The original NIAB, a quango associated with the Ministry of Agriculture, Fisheries and Food, was privatised in 1996 and split into its two constituent parts in 1998. Liabilities and operations transferred to the new NIAB, which became sole statutory employer of the NIAB pension scheme.
The problem began with the parcelling off to the NIAB Trust of responsibility for the body’s land assets, which the trust provided for the NIAB but held separately from it.
In TPR’s judgment: “This separation of valuable land assets from liabilities (including the pensions scheme) left the scheme in a vulnerable position.”
It stated: “[The pension scheme’s] statutory employer, NIAB, had net assets of only £3.7m as at March 31 2017. According to the NIAB Trust’s accounts, its net assets at the same date were £50.5m. This included assets inherited from the institute, which before 1998 would have been available to meet its liabilities, include the pension scheme.”
An unsuccessful attempt by the NIAB scheme trustees to secure formal support from the NIAB Trust led to a failure to agree a 2015 funding evaluation, with the trustees concluding that the covenant of the NIAB alone was not sufficient to support the scheme.
Settlement discussions between the NIAB, the NIAB Trust and TPR began in 2018, with the regulator considering in June of that year the use of its anti-avoidance powers.
Specifically, it informed the NIAB Trust that it was considering “whether it would be appropriate to seek a financial support direction under section 43 of the Pensions Act 2004 against the NIAB Trust”.
“An FSD requires financial support to be put in place for a scheme over and above that provided by the scheme’s statutory employer(s),” TPR’s report explained.
“The target of the FSD initially has the flexibility to propose how they will support the scheme and we will then consider whether this is reasonable in all the circumstances.

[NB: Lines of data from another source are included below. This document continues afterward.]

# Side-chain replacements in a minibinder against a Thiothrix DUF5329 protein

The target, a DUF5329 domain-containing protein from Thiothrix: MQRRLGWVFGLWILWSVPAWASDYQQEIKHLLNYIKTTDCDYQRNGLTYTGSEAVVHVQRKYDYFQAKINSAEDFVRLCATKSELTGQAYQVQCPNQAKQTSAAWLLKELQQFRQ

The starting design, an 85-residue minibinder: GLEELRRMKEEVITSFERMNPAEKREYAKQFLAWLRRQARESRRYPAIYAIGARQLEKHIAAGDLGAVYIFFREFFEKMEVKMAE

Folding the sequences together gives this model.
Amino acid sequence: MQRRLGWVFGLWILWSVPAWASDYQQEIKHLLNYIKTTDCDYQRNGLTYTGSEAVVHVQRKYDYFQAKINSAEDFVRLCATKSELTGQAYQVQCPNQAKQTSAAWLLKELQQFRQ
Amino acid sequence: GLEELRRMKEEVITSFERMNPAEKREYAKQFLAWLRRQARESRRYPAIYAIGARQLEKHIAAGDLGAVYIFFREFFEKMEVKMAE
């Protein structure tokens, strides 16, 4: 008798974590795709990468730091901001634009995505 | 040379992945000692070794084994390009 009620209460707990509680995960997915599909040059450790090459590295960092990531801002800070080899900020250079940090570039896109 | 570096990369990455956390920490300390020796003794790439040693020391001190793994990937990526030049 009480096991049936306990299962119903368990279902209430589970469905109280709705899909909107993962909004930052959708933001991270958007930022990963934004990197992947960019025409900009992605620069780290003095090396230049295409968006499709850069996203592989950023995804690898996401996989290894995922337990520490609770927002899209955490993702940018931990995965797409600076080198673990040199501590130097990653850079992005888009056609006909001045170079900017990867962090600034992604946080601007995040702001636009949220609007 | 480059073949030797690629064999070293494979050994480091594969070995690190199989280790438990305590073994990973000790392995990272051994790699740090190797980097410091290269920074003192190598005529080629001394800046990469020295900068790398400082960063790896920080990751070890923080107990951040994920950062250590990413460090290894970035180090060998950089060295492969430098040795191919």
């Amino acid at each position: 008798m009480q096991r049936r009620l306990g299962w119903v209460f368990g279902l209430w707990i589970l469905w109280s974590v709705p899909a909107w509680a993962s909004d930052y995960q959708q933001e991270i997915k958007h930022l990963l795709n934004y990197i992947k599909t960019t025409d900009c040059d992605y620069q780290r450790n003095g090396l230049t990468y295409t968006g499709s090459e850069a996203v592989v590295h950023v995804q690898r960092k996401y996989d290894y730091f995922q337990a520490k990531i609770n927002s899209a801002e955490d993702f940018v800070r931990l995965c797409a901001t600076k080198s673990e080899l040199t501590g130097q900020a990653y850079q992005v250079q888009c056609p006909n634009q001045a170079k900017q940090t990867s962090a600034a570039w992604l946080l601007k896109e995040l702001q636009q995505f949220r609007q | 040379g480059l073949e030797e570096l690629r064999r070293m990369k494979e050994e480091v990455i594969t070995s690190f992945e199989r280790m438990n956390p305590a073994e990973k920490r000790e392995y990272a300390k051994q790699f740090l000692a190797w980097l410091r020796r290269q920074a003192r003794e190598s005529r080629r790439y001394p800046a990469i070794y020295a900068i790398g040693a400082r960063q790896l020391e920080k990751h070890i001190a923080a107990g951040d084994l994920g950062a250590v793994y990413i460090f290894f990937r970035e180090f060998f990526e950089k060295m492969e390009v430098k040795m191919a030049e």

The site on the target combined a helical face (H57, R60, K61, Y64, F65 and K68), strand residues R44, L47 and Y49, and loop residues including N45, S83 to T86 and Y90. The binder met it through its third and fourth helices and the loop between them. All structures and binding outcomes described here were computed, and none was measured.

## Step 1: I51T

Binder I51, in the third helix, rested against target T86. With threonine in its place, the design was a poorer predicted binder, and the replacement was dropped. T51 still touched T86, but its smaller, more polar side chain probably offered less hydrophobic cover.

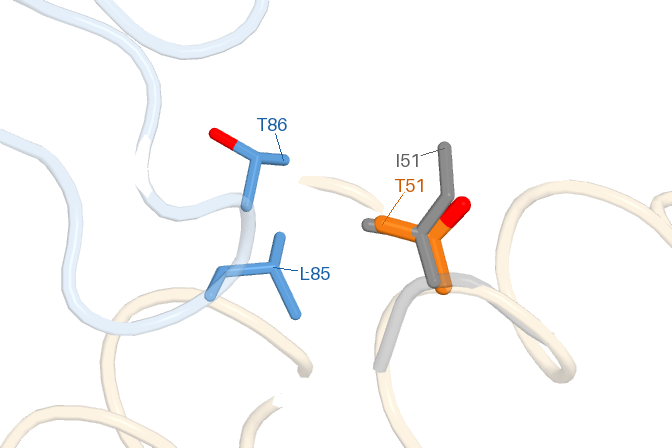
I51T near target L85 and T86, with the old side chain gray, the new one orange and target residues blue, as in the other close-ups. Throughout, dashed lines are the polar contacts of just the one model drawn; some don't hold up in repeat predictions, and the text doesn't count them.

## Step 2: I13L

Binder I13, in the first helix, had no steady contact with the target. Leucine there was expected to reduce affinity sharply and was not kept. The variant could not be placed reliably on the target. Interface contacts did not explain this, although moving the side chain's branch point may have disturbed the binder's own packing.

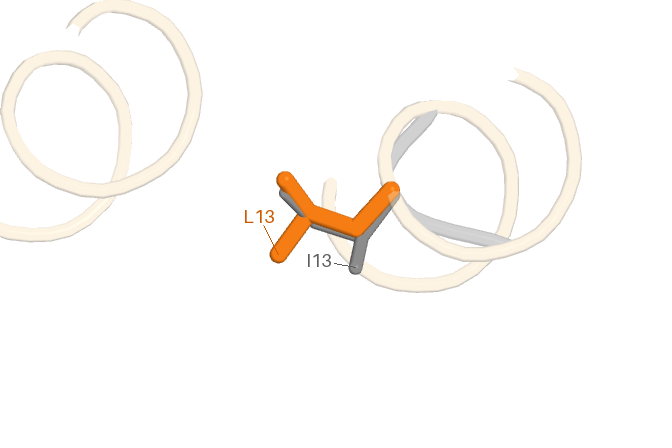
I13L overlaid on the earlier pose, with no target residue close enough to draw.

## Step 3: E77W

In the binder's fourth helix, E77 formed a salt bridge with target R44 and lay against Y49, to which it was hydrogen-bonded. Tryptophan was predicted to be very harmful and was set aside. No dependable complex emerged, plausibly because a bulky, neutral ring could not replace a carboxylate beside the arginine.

If we conclude that the financial support proposed is insufficient, we can proceed to issue a notice for a fixed amount.”
In September 2018, TPR issued a warning notice to the NIAB Trust seeking an FSD in order that the trust provide protection for the pension scheme while the settlement talks continued.

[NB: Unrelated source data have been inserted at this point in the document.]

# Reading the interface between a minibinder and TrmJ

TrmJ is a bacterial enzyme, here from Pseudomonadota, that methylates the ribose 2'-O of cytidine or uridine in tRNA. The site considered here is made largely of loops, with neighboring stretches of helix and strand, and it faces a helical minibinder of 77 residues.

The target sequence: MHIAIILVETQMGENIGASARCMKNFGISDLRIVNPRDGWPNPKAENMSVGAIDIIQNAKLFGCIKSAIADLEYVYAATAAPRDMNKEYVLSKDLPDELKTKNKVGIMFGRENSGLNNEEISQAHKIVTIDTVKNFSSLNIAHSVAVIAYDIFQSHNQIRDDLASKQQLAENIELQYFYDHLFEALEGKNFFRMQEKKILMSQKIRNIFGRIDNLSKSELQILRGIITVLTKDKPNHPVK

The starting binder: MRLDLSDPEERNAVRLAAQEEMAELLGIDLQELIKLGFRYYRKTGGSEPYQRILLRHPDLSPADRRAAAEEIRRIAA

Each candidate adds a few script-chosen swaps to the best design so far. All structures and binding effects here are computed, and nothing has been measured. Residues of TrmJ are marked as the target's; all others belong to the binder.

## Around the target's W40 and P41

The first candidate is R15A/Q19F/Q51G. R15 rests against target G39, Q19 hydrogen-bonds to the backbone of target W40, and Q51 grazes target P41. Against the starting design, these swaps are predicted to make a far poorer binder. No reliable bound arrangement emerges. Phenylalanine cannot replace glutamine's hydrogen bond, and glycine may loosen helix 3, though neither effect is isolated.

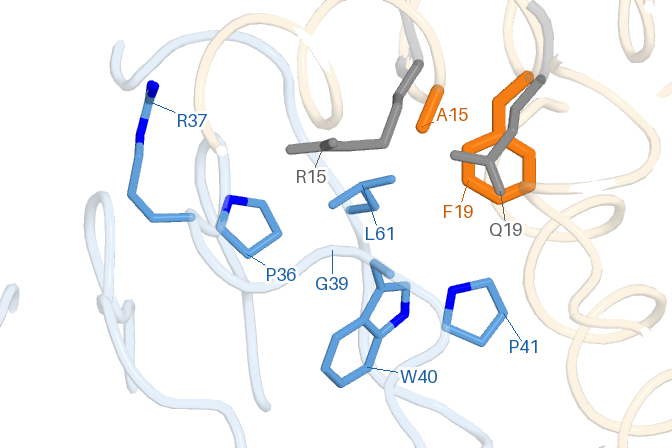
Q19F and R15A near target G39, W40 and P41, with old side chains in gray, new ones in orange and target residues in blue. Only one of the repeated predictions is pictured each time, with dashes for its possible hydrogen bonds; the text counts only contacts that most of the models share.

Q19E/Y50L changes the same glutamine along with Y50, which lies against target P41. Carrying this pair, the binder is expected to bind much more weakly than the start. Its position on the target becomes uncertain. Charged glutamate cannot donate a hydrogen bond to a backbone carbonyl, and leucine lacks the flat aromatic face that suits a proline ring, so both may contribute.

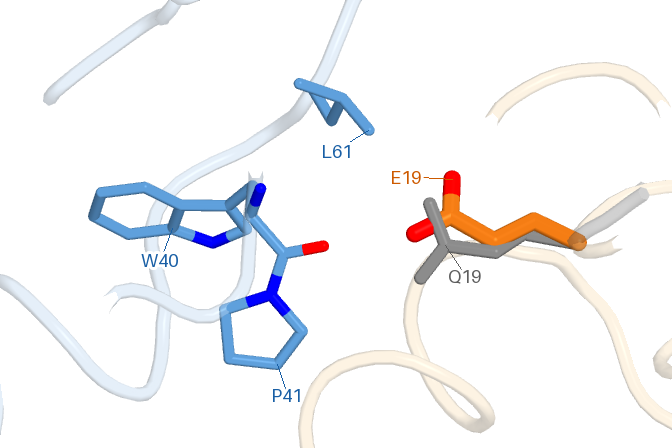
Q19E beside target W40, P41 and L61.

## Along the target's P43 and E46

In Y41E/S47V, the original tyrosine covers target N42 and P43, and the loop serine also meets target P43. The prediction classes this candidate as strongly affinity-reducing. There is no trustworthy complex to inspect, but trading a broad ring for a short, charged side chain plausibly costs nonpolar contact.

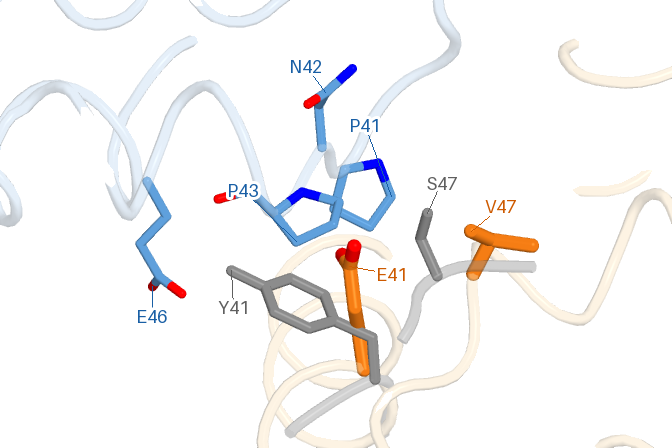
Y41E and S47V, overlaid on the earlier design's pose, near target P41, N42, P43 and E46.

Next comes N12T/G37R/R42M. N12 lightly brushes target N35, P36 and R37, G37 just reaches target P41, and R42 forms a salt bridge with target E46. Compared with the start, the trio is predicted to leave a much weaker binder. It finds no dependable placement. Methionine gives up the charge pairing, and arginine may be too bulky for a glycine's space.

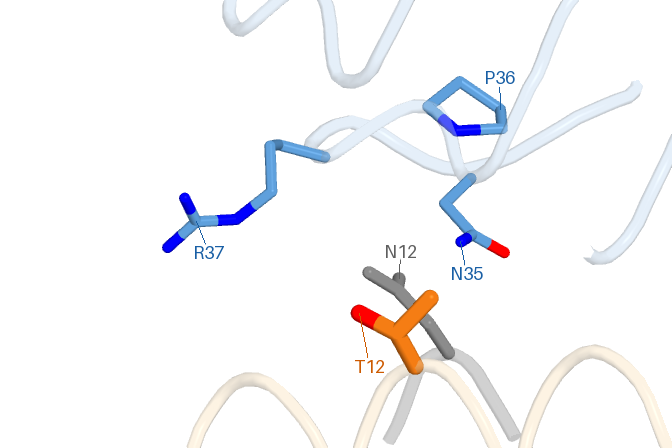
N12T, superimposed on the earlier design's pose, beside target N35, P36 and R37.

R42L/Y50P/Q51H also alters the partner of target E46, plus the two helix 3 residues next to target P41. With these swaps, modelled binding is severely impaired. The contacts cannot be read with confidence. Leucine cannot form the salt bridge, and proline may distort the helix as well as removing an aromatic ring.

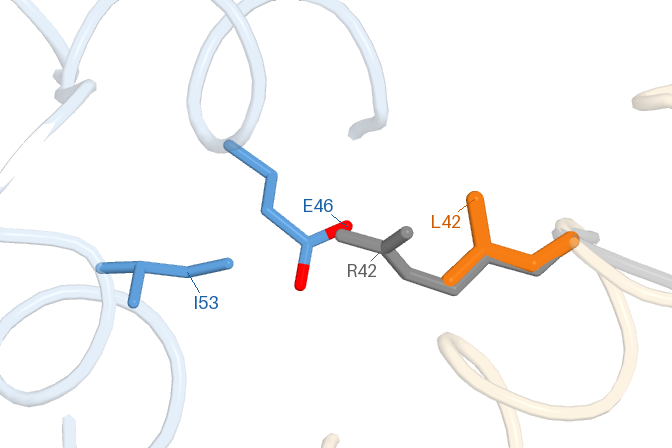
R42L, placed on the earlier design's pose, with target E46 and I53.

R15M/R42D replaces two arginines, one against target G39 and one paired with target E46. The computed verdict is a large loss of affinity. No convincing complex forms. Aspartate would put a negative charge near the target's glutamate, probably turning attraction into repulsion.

Finally, in December 2019 and following what TPR described as “lengthy negotiations” between the NIAB Trust, the trustees and TPR, a settlement was agreed in which the NIAB Trust became a statutory employer to the pension scheme, sharing responsibility for the scheme deficit with the NIAB.

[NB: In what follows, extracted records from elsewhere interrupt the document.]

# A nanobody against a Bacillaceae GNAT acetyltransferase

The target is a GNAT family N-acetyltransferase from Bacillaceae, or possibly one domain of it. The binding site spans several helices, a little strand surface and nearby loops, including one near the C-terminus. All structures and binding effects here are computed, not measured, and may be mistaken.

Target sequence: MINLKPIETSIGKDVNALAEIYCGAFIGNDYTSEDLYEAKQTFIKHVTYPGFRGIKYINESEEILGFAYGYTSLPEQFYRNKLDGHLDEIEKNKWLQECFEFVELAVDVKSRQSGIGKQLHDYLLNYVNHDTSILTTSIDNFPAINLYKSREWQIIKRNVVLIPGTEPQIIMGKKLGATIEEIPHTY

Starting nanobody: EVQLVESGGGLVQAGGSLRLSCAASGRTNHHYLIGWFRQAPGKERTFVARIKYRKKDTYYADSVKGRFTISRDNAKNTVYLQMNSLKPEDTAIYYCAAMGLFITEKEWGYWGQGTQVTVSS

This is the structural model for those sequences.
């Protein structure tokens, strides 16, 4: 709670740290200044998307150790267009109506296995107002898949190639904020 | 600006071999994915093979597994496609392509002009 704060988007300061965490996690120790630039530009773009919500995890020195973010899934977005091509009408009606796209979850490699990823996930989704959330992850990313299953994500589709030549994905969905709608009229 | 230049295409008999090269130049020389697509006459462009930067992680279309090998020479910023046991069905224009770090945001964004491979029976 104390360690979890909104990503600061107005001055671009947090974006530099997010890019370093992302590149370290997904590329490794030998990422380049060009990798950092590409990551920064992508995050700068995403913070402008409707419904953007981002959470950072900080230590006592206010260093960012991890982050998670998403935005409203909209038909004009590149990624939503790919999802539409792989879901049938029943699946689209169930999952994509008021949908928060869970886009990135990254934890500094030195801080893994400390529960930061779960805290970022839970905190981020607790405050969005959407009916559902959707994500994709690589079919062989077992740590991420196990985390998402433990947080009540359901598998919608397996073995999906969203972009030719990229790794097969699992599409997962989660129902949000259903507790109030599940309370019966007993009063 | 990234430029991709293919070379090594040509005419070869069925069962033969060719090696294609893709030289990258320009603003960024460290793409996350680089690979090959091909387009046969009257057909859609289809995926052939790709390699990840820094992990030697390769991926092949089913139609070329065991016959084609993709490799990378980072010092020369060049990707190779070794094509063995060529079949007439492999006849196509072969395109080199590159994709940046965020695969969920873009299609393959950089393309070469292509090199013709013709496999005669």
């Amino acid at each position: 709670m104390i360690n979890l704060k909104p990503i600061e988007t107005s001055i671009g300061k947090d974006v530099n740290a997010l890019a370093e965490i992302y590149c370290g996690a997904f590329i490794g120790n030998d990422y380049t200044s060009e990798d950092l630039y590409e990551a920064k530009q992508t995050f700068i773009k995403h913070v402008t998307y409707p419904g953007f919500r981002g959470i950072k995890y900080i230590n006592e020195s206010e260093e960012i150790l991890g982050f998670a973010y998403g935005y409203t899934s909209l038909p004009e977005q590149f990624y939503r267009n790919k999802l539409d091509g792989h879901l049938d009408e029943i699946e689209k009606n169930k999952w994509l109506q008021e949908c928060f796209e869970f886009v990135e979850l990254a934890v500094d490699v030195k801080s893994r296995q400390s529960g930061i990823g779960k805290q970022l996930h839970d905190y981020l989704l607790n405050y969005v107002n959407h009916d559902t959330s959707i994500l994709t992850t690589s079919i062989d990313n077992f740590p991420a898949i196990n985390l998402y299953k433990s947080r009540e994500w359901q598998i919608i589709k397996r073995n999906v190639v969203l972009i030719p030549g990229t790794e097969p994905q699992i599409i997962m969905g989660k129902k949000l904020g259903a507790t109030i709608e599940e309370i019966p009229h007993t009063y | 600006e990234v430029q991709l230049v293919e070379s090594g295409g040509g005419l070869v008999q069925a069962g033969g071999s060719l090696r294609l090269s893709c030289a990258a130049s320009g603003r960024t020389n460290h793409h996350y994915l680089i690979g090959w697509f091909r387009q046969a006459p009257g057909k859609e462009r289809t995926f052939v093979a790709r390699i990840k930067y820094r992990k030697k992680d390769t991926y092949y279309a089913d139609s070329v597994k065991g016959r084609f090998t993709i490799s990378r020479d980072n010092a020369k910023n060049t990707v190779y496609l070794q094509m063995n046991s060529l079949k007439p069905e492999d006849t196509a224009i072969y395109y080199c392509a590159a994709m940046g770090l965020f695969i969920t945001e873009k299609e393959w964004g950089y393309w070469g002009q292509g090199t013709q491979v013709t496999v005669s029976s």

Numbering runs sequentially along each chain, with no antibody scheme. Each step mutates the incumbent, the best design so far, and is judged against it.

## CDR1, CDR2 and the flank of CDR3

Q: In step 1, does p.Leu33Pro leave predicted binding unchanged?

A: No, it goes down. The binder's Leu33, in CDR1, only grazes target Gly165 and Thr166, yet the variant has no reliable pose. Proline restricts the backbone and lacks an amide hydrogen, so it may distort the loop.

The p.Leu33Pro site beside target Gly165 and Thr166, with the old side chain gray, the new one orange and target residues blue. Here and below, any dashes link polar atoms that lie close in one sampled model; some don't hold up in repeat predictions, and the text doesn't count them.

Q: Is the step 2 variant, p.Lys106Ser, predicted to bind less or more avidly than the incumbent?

That the result was achieved without the regulator having to use its formal powers, and so avoiding the associated costs that would otherwise have been incurred by all members, has doubtless come as some relief to all parties involved.
Summarising the episode, TPR said: “The case demonstrates that we will work with employers, trustees and the targets of our FSD powers to achieve the best possible outcome for members.
“Meaningful settlement discussions can take place in parallel with avoidance investigations, and good outcomes achieved without the need for us to formally use our powers and the associated costs that a determinations panel process and/or an Upper Tribunal hearing would involve.”
It continued: “We will consider all credible settlement proposals that meet our statutory objectives, which include the protection of members’ benefits under occupational pension schemes and the reduction of the risk of calls on the Pension Protection Fund.”